Томмазина шла по тѣневой сторонѣ улицы. На ея лицѣ было обычно серьезное, нѣсколько печальное выраженіе. На устахъ — слабая и тоже далеко не веселая улыбка. Шла молодая женщина, не оглядываясь, но, тѣмъ не менѣе, синьоръ Энрико, чтобы его жена не обнаружила преслѣдованія, взялъ извозчика, которому велѣлъ поднять верхъ экипажа.
Выслѣживаніе удалось: синьоръ Энрико видѣлъ, какъ Томмазина вошла въ подъѣздъ третьеразрядной гостиницы.
Мелькнула мысль — ринуться слѣдомъ за нею. Ворваться въ номеръ, и… Заглянувъ въ прихожую, Энрико увидѣлъ, что швейцаръ занятъ объясненіемъ съ какимъ-то постояльцемъ, а Томмазнна легкими шагами поднимается по крутой лѣстницѣ. И синьоръ Энрико прошелъ слѣдомъ за нею.
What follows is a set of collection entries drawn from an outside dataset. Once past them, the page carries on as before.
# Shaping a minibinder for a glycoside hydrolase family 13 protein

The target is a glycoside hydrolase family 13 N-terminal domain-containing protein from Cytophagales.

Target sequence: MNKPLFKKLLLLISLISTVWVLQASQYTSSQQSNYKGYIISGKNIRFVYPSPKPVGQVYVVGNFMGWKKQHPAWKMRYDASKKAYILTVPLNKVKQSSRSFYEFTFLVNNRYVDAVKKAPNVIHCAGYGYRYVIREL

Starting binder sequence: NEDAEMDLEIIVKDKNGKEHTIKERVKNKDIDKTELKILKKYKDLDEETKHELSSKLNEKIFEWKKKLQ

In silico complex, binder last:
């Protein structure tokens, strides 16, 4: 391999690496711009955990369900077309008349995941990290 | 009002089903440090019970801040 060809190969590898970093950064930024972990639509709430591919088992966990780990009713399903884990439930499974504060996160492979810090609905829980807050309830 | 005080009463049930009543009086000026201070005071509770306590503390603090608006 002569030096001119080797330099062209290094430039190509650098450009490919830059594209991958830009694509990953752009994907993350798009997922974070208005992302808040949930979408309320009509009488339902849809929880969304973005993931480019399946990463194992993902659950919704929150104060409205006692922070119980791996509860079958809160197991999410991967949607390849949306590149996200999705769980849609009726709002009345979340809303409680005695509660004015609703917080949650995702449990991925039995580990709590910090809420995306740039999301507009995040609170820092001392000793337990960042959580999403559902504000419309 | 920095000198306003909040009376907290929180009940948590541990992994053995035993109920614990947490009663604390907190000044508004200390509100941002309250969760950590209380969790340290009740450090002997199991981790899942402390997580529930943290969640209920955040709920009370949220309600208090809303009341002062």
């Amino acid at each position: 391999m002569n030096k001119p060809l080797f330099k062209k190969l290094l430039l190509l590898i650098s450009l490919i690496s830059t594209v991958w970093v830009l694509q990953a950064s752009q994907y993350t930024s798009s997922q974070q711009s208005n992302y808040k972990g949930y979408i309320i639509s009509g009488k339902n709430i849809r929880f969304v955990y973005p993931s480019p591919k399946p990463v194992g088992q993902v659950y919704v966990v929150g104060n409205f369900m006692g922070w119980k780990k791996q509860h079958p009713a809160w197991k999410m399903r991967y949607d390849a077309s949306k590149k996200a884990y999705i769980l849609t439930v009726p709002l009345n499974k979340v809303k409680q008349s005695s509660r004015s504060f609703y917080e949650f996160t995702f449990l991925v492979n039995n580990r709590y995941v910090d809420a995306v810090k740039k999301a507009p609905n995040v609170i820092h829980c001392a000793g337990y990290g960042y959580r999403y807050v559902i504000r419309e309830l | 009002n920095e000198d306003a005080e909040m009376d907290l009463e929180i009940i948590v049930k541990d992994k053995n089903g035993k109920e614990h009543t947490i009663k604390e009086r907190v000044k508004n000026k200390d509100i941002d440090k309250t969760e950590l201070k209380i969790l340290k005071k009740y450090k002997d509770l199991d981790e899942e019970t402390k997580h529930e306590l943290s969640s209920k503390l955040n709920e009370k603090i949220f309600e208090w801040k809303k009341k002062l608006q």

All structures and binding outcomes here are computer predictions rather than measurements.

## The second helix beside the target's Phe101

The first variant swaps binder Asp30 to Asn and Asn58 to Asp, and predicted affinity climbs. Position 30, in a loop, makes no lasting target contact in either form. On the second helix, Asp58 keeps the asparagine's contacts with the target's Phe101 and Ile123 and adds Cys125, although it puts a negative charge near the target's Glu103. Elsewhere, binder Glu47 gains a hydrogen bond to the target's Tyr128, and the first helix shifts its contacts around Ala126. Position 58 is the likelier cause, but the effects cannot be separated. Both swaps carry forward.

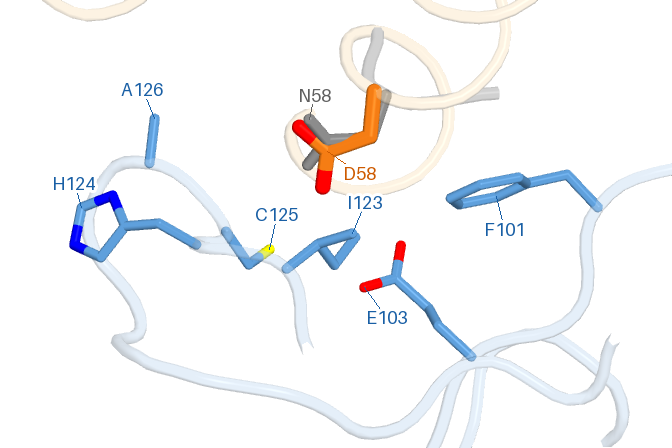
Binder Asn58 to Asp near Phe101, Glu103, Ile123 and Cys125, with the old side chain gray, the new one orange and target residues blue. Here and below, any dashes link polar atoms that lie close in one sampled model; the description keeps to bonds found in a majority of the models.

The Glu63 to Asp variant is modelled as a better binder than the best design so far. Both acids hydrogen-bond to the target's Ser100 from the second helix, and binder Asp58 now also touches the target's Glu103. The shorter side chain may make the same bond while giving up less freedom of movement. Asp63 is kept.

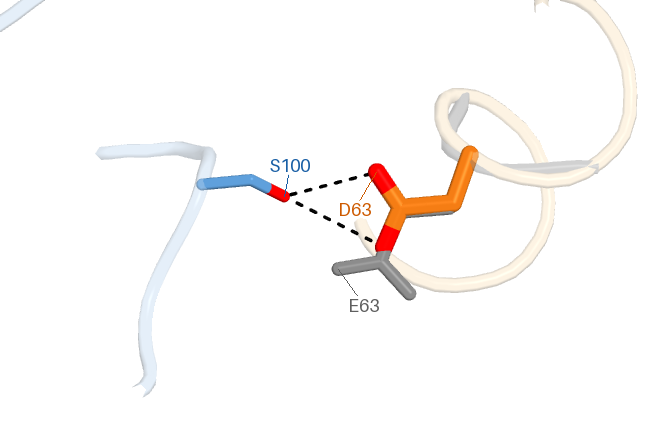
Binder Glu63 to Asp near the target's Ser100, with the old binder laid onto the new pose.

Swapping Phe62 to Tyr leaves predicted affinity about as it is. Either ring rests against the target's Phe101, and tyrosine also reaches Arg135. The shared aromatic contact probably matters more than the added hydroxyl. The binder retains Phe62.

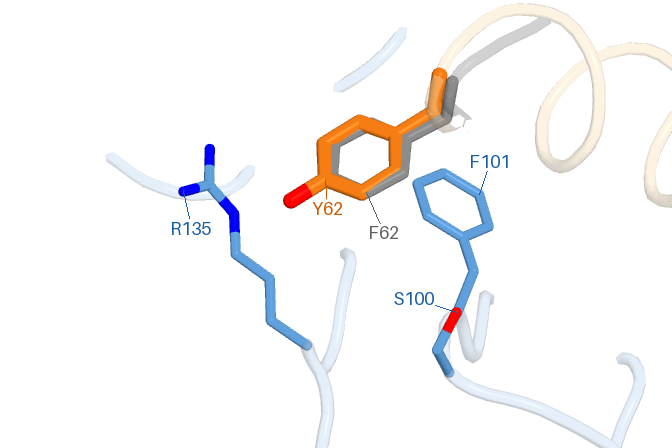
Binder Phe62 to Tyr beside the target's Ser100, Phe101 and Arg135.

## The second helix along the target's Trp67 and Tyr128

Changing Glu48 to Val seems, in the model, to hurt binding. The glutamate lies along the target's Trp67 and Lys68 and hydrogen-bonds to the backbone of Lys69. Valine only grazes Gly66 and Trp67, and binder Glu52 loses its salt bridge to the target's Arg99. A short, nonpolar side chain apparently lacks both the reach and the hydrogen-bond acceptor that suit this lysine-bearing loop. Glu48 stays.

Съ площадки лѣстницы она свернула въ коридоръ, остановилась у двери номера девятаго, постучалась. Дверь распахнулась.
Секунду спустя та же дверь рухнула подъ напоромъ Энрико. Два человѣка стояли посреди комнаты, тѣсно прижавшись другъ къ другу. Пять выстрѣловъ. На шестомъ осѣчка. Волны порохового дыма. Крики. Грохотъ выстрѣловъ, звонъ разбитаго шальною пулею стекла зеркала. Кровь. Кровь на полу, на коврѣ, на одеждѣ, на мертвенно-блѣдныхъ лицахъ.
— Подсудимый! Какъ объясняете вы то обстоятельство, что ваша покойная жена…
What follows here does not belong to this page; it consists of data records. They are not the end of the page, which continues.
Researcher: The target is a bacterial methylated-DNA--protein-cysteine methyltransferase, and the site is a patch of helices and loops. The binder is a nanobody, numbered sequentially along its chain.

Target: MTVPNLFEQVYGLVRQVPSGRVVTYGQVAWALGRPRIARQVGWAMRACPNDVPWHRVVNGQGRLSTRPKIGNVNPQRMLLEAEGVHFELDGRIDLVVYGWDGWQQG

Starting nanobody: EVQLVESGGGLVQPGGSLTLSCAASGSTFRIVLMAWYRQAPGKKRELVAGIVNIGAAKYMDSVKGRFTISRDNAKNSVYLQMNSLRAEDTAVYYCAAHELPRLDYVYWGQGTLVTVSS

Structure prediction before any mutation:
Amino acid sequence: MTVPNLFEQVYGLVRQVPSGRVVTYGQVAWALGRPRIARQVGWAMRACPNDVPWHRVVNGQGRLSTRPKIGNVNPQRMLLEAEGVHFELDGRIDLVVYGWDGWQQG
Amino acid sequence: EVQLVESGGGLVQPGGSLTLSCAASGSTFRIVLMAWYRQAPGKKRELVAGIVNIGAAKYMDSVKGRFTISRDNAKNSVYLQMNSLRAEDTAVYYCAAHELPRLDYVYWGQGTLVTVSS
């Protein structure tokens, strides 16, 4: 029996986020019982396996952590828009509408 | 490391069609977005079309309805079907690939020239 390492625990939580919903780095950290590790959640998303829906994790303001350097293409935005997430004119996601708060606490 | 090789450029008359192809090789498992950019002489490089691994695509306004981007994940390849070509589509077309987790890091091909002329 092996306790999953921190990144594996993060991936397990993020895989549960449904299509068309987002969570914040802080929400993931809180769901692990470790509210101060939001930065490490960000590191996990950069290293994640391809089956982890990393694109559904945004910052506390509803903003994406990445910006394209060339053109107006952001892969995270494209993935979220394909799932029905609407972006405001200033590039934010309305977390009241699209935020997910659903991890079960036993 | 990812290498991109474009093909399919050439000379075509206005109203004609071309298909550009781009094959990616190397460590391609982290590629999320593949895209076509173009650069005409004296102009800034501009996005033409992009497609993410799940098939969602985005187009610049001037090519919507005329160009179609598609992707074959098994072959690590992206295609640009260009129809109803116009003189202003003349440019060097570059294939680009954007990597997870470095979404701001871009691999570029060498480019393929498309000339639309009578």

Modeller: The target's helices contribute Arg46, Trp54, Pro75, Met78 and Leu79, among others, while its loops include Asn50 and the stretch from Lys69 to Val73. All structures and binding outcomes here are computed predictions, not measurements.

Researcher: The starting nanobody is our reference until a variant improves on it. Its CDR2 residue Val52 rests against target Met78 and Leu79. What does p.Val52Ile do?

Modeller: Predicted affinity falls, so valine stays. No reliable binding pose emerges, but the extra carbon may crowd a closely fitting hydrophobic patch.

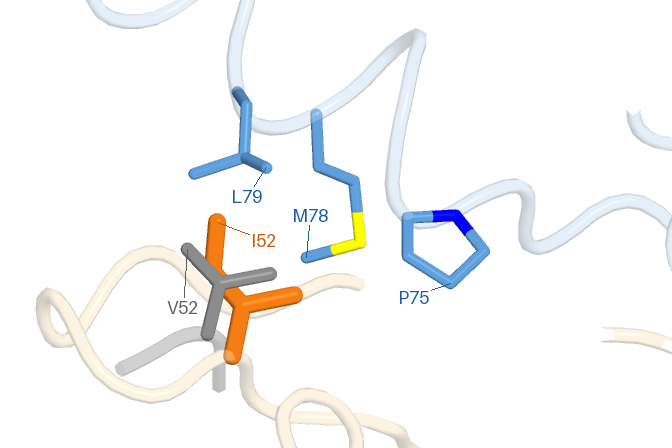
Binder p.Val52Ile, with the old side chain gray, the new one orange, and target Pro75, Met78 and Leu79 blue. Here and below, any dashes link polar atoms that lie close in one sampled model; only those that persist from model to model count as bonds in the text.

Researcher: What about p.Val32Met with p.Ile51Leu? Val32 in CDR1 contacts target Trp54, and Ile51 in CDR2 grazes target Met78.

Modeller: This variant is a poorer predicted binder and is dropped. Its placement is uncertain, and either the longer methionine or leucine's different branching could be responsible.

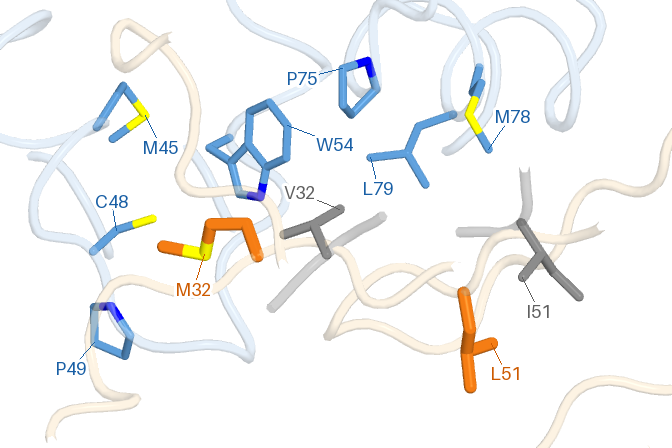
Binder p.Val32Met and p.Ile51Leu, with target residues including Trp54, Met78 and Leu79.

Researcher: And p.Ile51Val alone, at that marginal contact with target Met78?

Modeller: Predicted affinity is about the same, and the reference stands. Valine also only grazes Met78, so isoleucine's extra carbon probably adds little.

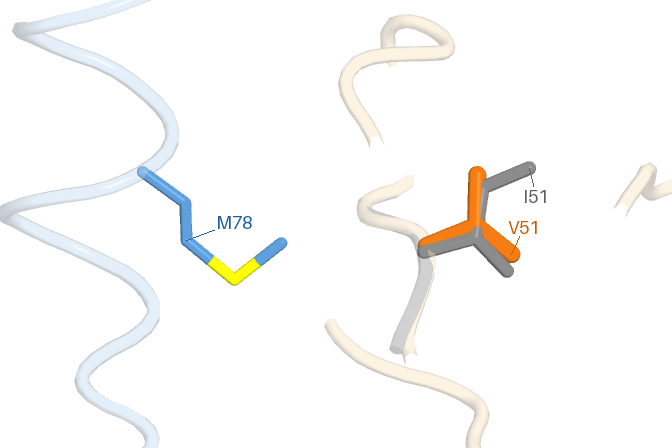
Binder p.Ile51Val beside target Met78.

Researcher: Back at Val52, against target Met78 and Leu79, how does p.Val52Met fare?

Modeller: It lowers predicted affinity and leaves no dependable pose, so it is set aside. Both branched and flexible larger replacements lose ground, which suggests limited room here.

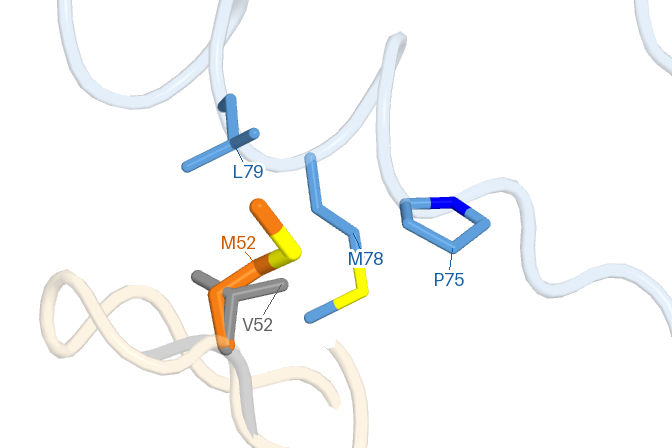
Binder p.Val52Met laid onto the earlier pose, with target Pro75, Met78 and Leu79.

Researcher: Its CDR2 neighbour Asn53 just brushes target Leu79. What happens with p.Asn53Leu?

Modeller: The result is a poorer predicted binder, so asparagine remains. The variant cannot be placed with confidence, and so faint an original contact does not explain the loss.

Предсѣдатель трибунала пріостановился.
… убитая вами жена скрывала отъ васъ существованіе ея родного брата, синьора Паоло Савэлли, къ которому тайкомъ отъ васъ ходила на свиданье въ гостиницу «Триполитанія»?
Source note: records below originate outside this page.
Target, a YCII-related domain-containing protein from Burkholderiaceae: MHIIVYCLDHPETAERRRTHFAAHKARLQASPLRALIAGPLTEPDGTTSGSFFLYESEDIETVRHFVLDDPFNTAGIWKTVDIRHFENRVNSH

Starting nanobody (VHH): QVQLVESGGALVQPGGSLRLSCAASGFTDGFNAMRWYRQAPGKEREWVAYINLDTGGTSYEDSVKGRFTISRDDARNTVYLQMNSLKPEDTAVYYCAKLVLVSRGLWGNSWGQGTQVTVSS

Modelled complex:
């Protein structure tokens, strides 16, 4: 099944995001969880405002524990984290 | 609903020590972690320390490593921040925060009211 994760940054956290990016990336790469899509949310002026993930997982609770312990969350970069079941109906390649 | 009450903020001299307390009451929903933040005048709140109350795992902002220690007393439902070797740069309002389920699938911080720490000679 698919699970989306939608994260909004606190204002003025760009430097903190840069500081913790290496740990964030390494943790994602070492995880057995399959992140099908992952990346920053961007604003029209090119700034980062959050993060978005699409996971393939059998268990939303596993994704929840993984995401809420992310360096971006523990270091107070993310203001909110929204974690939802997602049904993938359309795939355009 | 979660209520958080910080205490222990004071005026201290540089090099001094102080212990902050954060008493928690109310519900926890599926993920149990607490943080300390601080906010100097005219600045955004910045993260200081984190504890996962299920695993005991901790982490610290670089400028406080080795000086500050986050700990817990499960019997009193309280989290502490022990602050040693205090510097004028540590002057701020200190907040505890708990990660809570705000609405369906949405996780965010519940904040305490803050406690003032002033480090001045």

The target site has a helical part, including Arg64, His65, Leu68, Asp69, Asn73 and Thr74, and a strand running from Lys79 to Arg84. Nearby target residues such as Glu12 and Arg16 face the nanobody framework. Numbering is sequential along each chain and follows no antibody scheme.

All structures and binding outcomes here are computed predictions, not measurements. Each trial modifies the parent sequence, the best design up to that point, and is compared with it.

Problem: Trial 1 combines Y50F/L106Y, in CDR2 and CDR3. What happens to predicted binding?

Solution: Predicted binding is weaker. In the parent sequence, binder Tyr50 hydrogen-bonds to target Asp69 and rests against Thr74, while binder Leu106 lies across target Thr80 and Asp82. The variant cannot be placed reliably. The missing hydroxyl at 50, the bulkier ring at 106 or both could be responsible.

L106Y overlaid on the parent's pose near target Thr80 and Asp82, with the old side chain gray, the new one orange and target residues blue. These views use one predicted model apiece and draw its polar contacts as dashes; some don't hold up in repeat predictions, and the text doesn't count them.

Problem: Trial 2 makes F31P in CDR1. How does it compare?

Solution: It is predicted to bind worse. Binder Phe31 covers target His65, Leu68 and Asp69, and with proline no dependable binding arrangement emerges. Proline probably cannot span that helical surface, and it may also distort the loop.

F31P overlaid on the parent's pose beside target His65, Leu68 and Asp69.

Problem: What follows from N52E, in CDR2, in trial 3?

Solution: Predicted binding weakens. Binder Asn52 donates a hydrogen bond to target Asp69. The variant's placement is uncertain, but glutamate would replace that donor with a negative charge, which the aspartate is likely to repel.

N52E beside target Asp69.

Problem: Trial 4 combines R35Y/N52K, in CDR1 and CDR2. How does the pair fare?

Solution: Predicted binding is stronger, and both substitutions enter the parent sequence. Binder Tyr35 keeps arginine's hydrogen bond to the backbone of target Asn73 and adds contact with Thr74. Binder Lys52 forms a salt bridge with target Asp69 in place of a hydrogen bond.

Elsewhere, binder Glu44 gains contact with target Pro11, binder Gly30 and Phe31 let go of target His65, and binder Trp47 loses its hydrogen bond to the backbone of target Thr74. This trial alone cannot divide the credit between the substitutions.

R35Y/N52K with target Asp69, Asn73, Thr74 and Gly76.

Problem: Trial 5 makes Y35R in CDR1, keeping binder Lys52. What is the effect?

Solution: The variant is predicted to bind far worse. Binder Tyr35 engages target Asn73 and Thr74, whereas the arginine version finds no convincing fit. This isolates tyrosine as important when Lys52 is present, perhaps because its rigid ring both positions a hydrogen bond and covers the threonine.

Подсудимый вскинулъ усталый взоръ на предсѣдателя, криво усмѣхнулся.
— Не знаю. Ничего не знаю! — пробормоталъ онъ. — У меня до ужаса болитъ голова. Съ тѣхъ поръ, какъ… какъ я убилъ Томмазину. До ужаса. Должно быть, отъ головной боли сойду съ ума…
— Подсудимый! Разскажите присяжнымъ эпизодъ съ анонимными письмами.
Но Энрико Маринотти въ отвѣтъ только бормоталъ:
— У меня болитъ голова. Не могу говорить…
Среди присяжныхъ было теченіе — направить дѣло къ дослѣдованію. По ихъ мнѣнію, Энрико Маринотти, застрѣлившій жену и ея брата, выказывалъ признаки ненормальности. Но верхъ одержало другое теченіе. Присяжные согласились съ доводами защитника, доказывавшаго съ фактами въ рукахъ, что все происшествіе — роковая случайность. Братъ Томмазины Савэлли, синьоръ Паоло Савэлли, въ ранней молодости запутался, произвелъ растрату, бѣжалъ въ Америку. Томмазина, стыдясь позора брата, не сказала мужу ни слова о его существованіи. Это — ея несомнѣнная вина. Изъ этого и родилась кровавая драма…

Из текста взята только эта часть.